DATA FOR THE TASK section start

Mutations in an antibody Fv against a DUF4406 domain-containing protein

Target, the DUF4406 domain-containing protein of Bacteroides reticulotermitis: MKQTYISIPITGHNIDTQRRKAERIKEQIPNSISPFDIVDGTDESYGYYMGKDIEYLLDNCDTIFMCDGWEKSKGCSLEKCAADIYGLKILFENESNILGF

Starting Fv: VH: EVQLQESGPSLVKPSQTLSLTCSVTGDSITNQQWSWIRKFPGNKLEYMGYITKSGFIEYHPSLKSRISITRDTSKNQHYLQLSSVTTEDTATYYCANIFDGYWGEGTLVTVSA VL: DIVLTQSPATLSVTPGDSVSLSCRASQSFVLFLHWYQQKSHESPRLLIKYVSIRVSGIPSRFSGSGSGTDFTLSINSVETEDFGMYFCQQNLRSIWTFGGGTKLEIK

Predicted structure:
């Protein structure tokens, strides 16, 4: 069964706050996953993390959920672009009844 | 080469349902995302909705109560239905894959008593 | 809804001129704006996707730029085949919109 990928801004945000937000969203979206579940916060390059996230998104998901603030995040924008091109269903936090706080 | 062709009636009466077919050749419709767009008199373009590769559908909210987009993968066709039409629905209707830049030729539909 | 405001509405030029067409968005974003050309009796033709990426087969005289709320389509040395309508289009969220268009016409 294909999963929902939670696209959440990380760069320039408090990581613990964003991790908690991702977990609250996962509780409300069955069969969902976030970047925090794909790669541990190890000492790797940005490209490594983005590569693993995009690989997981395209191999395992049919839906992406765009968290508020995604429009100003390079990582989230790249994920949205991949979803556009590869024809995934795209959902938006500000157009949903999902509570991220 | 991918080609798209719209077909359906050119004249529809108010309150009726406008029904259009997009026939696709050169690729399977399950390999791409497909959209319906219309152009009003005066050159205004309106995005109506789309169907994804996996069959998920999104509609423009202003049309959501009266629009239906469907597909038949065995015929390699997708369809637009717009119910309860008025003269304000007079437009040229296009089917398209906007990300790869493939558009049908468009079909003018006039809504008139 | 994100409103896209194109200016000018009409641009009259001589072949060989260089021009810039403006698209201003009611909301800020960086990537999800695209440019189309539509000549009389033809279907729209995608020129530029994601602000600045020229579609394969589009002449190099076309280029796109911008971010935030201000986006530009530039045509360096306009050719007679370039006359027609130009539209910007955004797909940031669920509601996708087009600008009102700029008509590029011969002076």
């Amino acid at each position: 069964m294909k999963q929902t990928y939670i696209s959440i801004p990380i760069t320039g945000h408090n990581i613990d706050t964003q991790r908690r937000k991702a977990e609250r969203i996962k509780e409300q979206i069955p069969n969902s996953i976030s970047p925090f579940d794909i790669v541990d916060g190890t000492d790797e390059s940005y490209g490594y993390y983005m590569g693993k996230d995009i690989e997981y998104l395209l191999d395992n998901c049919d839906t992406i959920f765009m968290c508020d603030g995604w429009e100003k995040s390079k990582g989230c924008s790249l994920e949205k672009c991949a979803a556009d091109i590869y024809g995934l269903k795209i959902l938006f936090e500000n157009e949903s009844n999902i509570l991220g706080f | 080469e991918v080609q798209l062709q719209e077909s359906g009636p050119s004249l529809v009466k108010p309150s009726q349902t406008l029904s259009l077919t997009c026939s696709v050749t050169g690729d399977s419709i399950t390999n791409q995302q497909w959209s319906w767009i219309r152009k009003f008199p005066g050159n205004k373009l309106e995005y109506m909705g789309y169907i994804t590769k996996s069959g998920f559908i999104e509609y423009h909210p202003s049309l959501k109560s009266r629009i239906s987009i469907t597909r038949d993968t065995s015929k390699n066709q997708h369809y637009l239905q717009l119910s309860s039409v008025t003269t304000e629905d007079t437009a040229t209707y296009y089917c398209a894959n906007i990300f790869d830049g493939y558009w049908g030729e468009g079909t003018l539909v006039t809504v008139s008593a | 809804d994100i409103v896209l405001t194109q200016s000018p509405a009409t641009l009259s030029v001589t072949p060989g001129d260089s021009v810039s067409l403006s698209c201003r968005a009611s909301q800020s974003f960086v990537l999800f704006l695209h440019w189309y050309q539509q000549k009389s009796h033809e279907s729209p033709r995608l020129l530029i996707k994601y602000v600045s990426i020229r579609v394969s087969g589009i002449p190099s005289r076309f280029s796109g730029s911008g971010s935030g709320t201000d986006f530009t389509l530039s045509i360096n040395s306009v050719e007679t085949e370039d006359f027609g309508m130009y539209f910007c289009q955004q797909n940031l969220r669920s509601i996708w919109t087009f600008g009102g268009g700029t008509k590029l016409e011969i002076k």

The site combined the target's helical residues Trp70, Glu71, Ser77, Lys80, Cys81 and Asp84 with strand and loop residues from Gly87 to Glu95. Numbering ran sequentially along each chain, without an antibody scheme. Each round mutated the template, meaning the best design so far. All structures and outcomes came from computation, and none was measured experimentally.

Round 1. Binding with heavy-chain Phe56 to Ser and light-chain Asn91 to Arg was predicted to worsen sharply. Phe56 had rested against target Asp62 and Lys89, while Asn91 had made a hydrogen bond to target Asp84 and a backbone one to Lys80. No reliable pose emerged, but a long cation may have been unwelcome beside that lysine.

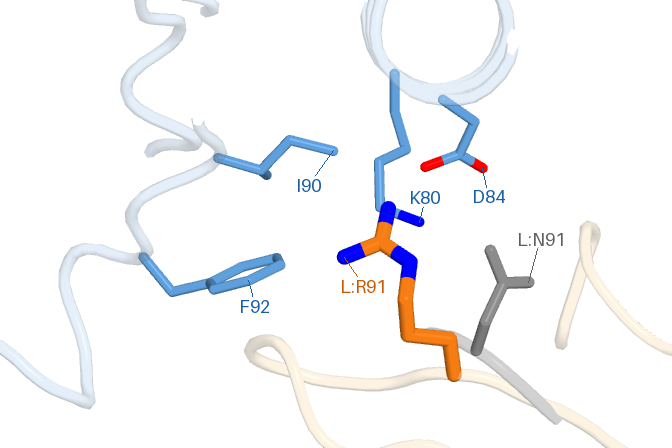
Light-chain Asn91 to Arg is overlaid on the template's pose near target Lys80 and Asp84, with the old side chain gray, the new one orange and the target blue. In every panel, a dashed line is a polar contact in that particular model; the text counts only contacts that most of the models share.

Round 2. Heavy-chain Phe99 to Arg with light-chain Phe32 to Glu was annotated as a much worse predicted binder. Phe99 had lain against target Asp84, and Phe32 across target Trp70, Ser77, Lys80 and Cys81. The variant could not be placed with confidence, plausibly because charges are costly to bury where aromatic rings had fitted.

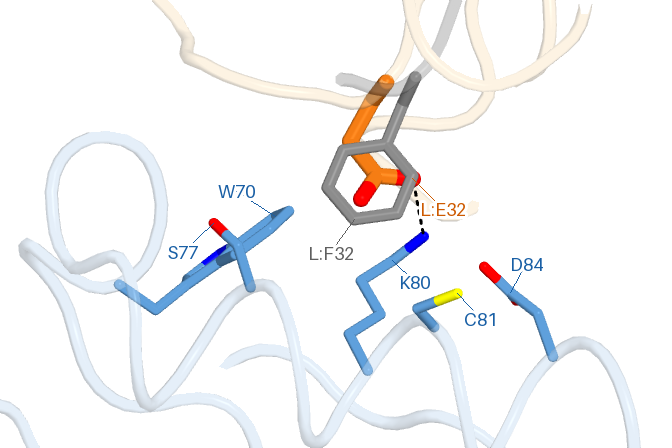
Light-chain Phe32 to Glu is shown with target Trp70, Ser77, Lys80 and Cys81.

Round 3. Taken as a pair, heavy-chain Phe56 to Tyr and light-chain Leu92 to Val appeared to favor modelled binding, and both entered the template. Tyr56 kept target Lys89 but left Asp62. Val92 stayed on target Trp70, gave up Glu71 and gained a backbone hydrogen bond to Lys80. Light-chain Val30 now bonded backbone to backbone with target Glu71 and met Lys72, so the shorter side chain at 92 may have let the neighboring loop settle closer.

DATA FOR THE TASK section end

Return all the data exactly, pictures omitted.

- _TASK ANSWER_
Mutations in an antibody Fv against a DUF4406 domain-containing protein

Target, the DUF4406 domain-containing protein of Bacteroides reticulotermitis: MKQTYISIPITGHNIDTQRRKAERIKEQIPNSISPFDIVDGTDESYGYYMGKDIEYLLDNCDTIFMCDGWEKSKGCSLEKCAADIYGLKILFENESNILGF

Starting Fv: VH: EVQLQESGPSLVKPSQTLSLTCSVTGDSITNQQWSWIRKFPGNKLEYMGYITKSGFIEYHPSLKSRISITRDTSKNQHYLQLSSVTTEDTATYYCANIFDGYWGEGTLVTVSA VL: DIVLTQSPATLSVTPGDSVSLSCRASQSFVLFLHWYQQKSHESPRLLIKYVSIRVSGIPSRFSGSGSGTDFTLSINSVETEDFGMYFCQQNLRSIWTFGGGTKLEIK

Predicted structure:
């Protein structure tokens, strides 16, 4: 069964706050996953993390959920672009009844 | 080469349902995302909705109560239905894959008593 | 809804001129704006996707730029085949919109 990928801004945000937000969203979206579940916060390059996230998104998901603030995040924008091109269903936090706080 | 062709009636009466077919050749419709767009008199373009590769559908909210987009993968066709039409629905209707830049030729539909 | 405001509405030029067409968005974003050309009796033709990426087969005289709320389509040395309508289009969220268009016409 294909999963929902939670696209959440990380760069320039408090990581613990964003991790908690991702977990609250996962509780409300069955069969969902976030970047925090794909790669541990190890000492790797940005490209490594983005590569693993995009690989997981395209191999395992049919839906992406765009968290508020995604429009100003390079990582989230790249994920949205991949979803556009590869024809995934795209959902938006500000157009949903999902509570991220 | 991918080609798209719209077909359906050119004249529809108010309150009726406008029904259009997009026939696709050169690729399977399950390999791409497909959209319906219309152009009003005066050159205004309106995005109506789309169907994804996996069959998920999104509609423009202003049309959501009266629009239906469907597909038949065995015929390699997708369809637009717009119910309860008025003269304000007079437009040229296009089917398209906007990300790869493939558009049908468009079909003018006039809504008139 | 994100409103896209194109200016000018009409641009009259001589072949060989260089021009810039403006698209201003009611909301800020960086990537999800695209440019189309539509000549009389033809279907729209995608020129530029994601602000600045020229579609394969589009002449190099076309280029796109911008971010935030201000986006530009530039045509360096306009050719007679370039006359027609130009539209910007955004797909940031669920509601996708087009600008009102700029008509590029011969002076």
């Amino acid at each position: 069964m294909k999963q929902t990928y939670i696209s959440i801004p990380i760069t320039g945000h408090n990581i613990d706050t964003q991790r908690r937000k991702a977990e609250r969203i996962k509780e409300q979206i069955p069969n969902s996953i976030s970047p925090f579940d794909i790669v541990d916060g190890t000492d790797e390059s940005y490209g490594y993390y983005m590569g693993k996230d995009i690989e997981y998104l395209l191999d395992n998901c049919d839906t992406i959920f765009m968290c508020d603030g995604w429009e100003k995040s390079k990582g989230c924008s790249l994920e949205k672009c991949a979803a556009d091109i590869y024809g995934l269903k795209i959902l938006f936090e500000n157009e949903s009844n999902i509570l991220g706080f | 080469e991918v080609q798209l062709q719209e077909s359906g009636p050119s004249l529809v009466k108010p309150s009726q349902t406008l029904s259009l077919t997009c026939s696709v050749t050169g690729d399977s419709i399950t390999n791409q995302q497909w959209s319906w767009i219309r152009k009003f008199p005066g050159n205004k373009l309106e995005y109506m909705g789309y169907i994804t590769k996996s069959g998920f559908i999104e509609y423009h909210p202003s049309l959501k109560s009266r629009i239906s987009i469907t597909r038949d993968t065995s015929k390699n066709q997708h369809y637009l239905q717009l119910s309860s039409v008025t003269t304000e629905d007079t437009a040229t209707y296009y089917c398209a894959n906007i990300f790869d830049g493939y558009w049908g030729e468009g079909t003018l539909v006039t809504v008139s008593a | 809804d994100i409103v896209l405001t194109q200016s000018p509405a009409t641009l009259s030029v001589t072949p060989g001129d260089s021009v810039s067409l403006s698209c201003r968005a009611s909301q800020s974003f960086v990537l999800f704006l695209h440019w189309y050309q539509q000549k009389s009796h033809e279907s729209p033709r995608l020129l530029i996707k994601y602000v600045s990426i020229r579609v394969s087969g589009i002449p190099s005289r076309f280029s796109g730029s911008g971010s935030g709320t201000d986006f530009t389509l530039s045509i360096n040395s306009v050719e007679t085949e370039d006359f027609g309508m130009y539209f910007c289009q955004q797909n940031l969220r669920s509601i996708w919109t087009f600008g009102g268009g700029t008509k590029l016409e011969i002076k």

The site combined the target's helical residues Trp70, Glu71, Ser77, Lys80, Cys81 and Asp84 with strand and loop residues from Gly87 to Glu95. Numbering ran sequentially along each chain, without an antibody scheme. Each round mutated the template, meaning the best design so far. All structures and outcomes came from computation, and none was measured experimentally.

Round 1. Binding with heavy-chain Phe56 to Ser and light-chain Asn91 to Arg was predicted to worsen sharply. Phe56 had rested against target Asp62 and Lys89, while Asn91 had made a hydrogen bond to target Asp84 and a backbone one to Lys80. No reliable pose emerged, but a long cation may have been unwelcome beside that lysine.

Light-chain Asn91 to Arg is overlaid on the template's pose near target Lys80 and Asp84, with the old side chain gray, the new one orange and the target blue. In every panel, a dashed line is a polar contact in that particular model; the text counts only contacts that most of the models share.

Round 2. Heavy-chain Phe99 to Arg with light-chain Phe32 to Glu was annotated as a much worse predicted binder. Phe99 had lain against target Asp84, and Phe32 across target Trp70, Ser77, Lys80 and Cys81. The variant could not be placed with confidence, plausibly because charges are costly to bury where aromatic rings had fitted.

Light-chain Phe32 to Glu is shown with target Trp70, Ser77, Lys80 and Cys81.

Round 3. Taken as a pair, heavy-chain Phe56 to Tyr and light-chain Leu92 to Val appeared to favor modelled binding, and both entered the template. Tyr56 kept target Lys89 but left Asp62. Val92 stayed on target Trp70, gave up Glu71 and gained a backbone hydrogen bond to Lys80. Light-chain Val30 now bonded backbone to backbone with target Glu71 and met Lys72, so the shorter side chain at 92 may have let the neighboring loop settle closer.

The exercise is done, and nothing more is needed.